Once you decide on this approach, you have to decide what kind of work the linear force of the kite lines is going to perform.  There are several variations being pursued, from a laddermill, to a carousel, to other notions.  Trying to keep it as basic as possible, we emulate the proven interaction of kiteboarders with large kites.  One way to do this is to have the line(s) wind and unwind spool(s).

Our mechanical-force based approach is basically a long-stroke, reciprocating engine, driven by the force on the kite lines.  We steer the kite such that the lines reel out as there is a large force on them, and we reel them back in when there is a smaller force.  The kite trajectory is correspondingly cyclic.  As we do this, there's an energy surplus, as the force is greater when the wind is pulling the lines out, distance_out  = distance_in, and work = force * distance.  Of course, if the system is closed, we need a way to temporarily store the energy needed to reel the lines back in, and to harness the surplus.

Design Challenges

We provide an overview of the physical components of the system by working our way from the kite lines' interaction with the system to the consumption of energy, grouping components by the challenge they're meant to address.

Challenge 1: Steering

First, we have to control the kite.  A typical kiteboard kite has 4 lines: left/right leading/trailing lines.  The lines are attached to a kiteboarding bar so that, relative to the pivot point:

• The left and right leading kite lines can change relative lengths, decoupled from the net force on the lines (net force is exerted on the pivot point).
• The left and right trailing kite lines can change their common length relative to the mean length of the leading lines  decoupled from the net force.

If we have a single spool for the lines, we can't steer it in this way.

We describe how to do this in Steering.

Challenge 2: Pivot

Next we consider the motion of the kite in the sky, and how to ensure that the line spools are aligned with the kite lines.  Systems to guide the lines so that they feed to/from stationary spools seem elaborate and likely to place considerable strain on the lines, which we want to be able to scale in size and tension capacity.

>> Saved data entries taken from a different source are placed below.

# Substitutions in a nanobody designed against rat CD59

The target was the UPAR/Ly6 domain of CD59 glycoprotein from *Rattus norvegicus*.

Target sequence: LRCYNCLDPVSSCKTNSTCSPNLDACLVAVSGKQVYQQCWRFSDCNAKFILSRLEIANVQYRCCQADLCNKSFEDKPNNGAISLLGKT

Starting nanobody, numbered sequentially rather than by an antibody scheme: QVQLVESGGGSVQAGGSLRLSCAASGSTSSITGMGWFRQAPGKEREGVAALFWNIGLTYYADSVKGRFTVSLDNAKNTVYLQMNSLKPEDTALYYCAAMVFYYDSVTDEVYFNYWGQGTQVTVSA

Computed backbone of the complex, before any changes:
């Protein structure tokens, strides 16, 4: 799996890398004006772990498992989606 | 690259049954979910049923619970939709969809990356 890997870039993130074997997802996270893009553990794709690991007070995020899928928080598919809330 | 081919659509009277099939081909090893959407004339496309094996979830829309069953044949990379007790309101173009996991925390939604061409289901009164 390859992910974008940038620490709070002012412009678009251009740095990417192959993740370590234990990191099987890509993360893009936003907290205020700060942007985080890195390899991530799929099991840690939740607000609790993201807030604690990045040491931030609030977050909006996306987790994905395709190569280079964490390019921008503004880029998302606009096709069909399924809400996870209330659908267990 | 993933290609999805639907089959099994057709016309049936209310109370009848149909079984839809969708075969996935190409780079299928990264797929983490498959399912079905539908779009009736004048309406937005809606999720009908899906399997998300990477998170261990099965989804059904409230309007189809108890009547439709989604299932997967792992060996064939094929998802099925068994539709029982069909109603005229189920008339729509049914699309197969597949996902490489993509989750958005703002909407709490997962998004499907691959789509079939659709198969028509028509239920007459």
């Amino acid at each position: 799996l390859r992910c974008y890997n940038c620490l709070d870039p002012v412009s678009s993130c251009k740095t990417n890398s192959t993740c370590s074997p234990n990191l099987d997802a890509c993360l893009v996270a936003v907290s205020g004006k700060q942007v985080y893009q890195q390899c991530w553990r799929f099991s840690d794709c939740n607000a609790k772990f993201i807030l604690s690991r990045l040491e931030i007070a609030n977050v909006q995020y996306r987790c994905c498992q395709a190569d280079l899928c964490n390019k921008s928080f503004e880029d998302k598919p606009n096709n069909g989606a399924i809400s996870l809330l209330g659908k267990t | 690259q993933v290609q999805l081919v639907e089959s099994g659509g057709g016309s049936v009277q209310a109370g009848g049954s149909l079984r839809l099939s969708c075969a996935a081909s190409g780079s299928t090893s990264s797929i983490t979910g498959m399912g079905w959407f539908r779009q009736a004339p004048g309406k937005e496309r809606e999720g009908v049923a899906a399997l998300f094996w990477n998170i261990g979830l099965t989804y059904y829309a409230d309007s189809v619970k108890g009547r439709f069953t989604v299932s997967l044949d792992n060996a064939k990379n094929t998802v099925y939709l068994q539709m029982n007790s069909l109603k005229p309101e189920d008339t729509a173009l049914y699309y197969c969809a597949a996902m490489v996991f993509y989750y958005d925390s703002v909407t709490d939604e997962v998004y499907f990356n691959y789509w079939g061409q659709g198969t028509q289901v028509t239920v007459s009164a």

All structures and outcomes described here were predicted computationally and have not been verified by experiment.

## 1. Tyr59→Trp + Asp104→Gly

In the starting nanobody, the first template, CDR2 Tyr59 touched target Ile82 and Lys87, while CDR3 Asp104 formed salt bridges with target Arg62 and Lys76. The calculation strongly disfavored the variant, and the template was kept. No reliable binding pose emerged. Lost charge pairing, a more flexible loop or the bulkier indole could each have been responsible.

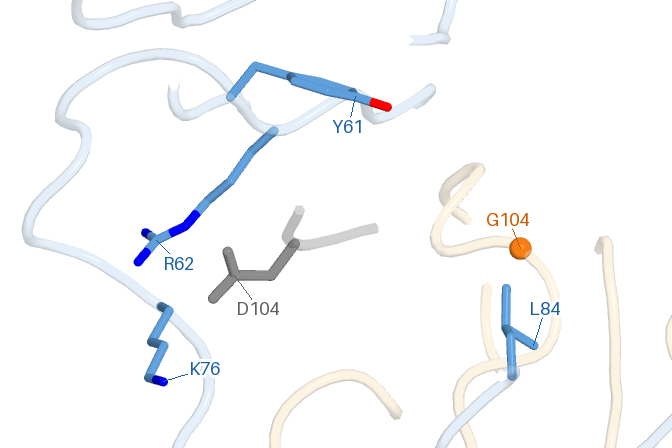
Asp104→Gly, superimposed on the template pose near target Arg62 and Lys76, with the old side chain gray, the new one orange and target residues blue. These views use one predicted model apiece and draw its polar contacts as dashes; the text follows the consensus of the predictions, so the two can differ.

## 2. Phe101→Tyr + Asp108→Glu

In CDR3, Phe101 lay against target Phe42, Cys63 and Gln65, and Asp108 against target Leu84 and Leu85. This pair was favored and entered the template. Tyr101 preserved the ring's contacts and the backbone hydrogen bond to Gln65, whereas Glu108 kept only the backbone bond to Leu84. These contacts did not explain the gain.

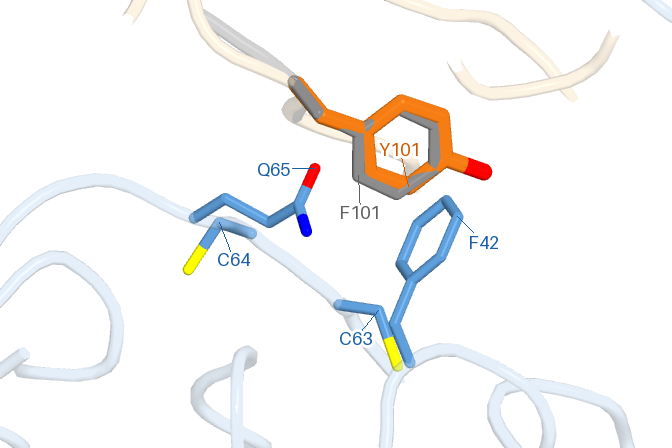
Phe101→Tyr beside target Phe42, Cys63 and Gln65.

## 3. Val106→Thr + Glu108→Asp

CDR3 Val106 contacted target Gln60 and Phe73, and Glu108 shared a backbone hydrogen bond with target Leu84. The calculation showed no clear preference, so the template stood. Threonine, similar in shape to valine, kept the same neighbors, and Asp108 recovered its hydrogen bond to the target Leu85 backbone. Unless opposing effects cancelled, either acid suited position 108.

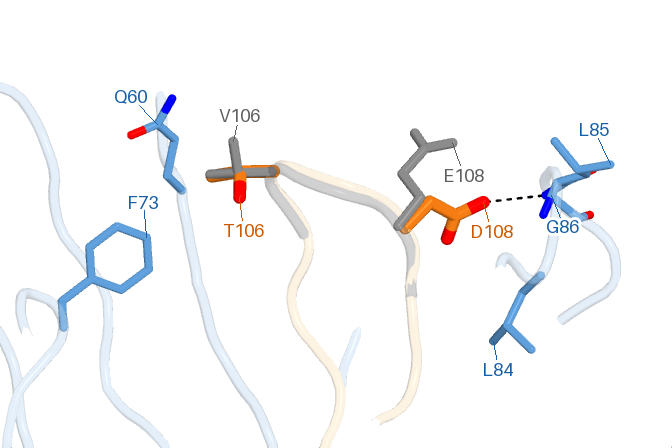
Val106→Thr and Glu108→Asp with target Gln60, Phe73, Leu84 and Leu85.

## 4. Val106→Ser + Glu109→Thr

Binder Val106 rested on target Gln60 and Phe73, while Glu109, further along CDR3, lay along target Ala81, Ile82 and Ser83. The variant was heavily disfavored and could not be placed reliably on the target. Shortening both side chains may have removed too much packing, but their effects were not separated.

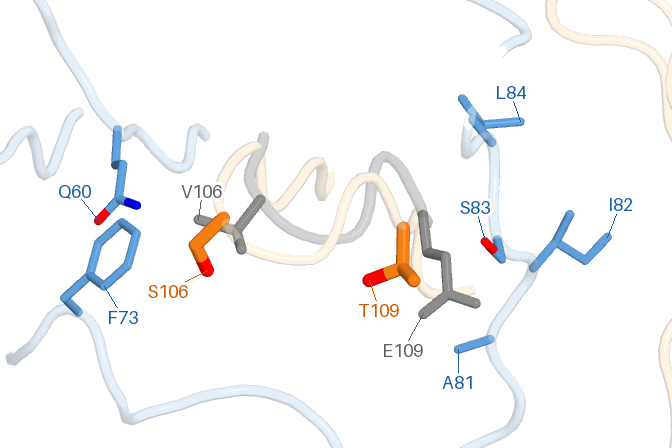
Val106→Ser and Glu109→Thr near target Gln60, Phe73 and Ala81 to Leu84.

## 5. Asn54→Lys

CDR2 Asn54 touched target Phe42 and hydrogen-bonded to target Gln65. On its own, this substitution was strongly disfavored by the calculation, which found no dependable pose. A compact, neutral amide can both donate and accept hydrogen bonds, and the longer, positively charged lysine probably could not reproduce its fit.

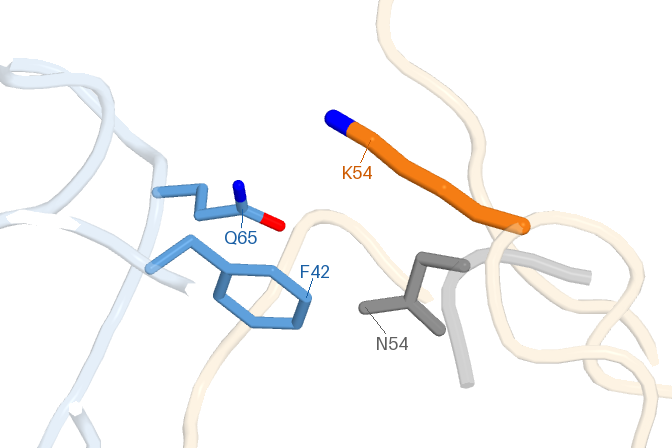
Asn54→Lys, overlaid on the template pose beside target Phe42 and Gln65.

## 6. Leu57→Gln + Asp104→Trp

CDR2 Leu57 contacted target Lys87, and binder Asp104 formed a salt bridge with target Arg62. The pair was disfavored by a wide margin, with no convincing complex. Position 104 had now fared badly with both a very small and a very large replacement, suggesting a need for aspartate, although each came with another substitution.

In Pivot, we describe how we avoid having to pivot the entire system while maintaining kite line and spool alignment.

Challenge 3:  Drive/Recoil (D/R)

With our solution to challenge 2, our interface is a single line that pulls hard, and then pulls not so hard.  When it's pulling hard, we want to have it impart energy to the system as it pulls out, then when it's pulling not-as-hard we want expend energy to pull it back in.

In Drive/Recoil, we describe how this is done.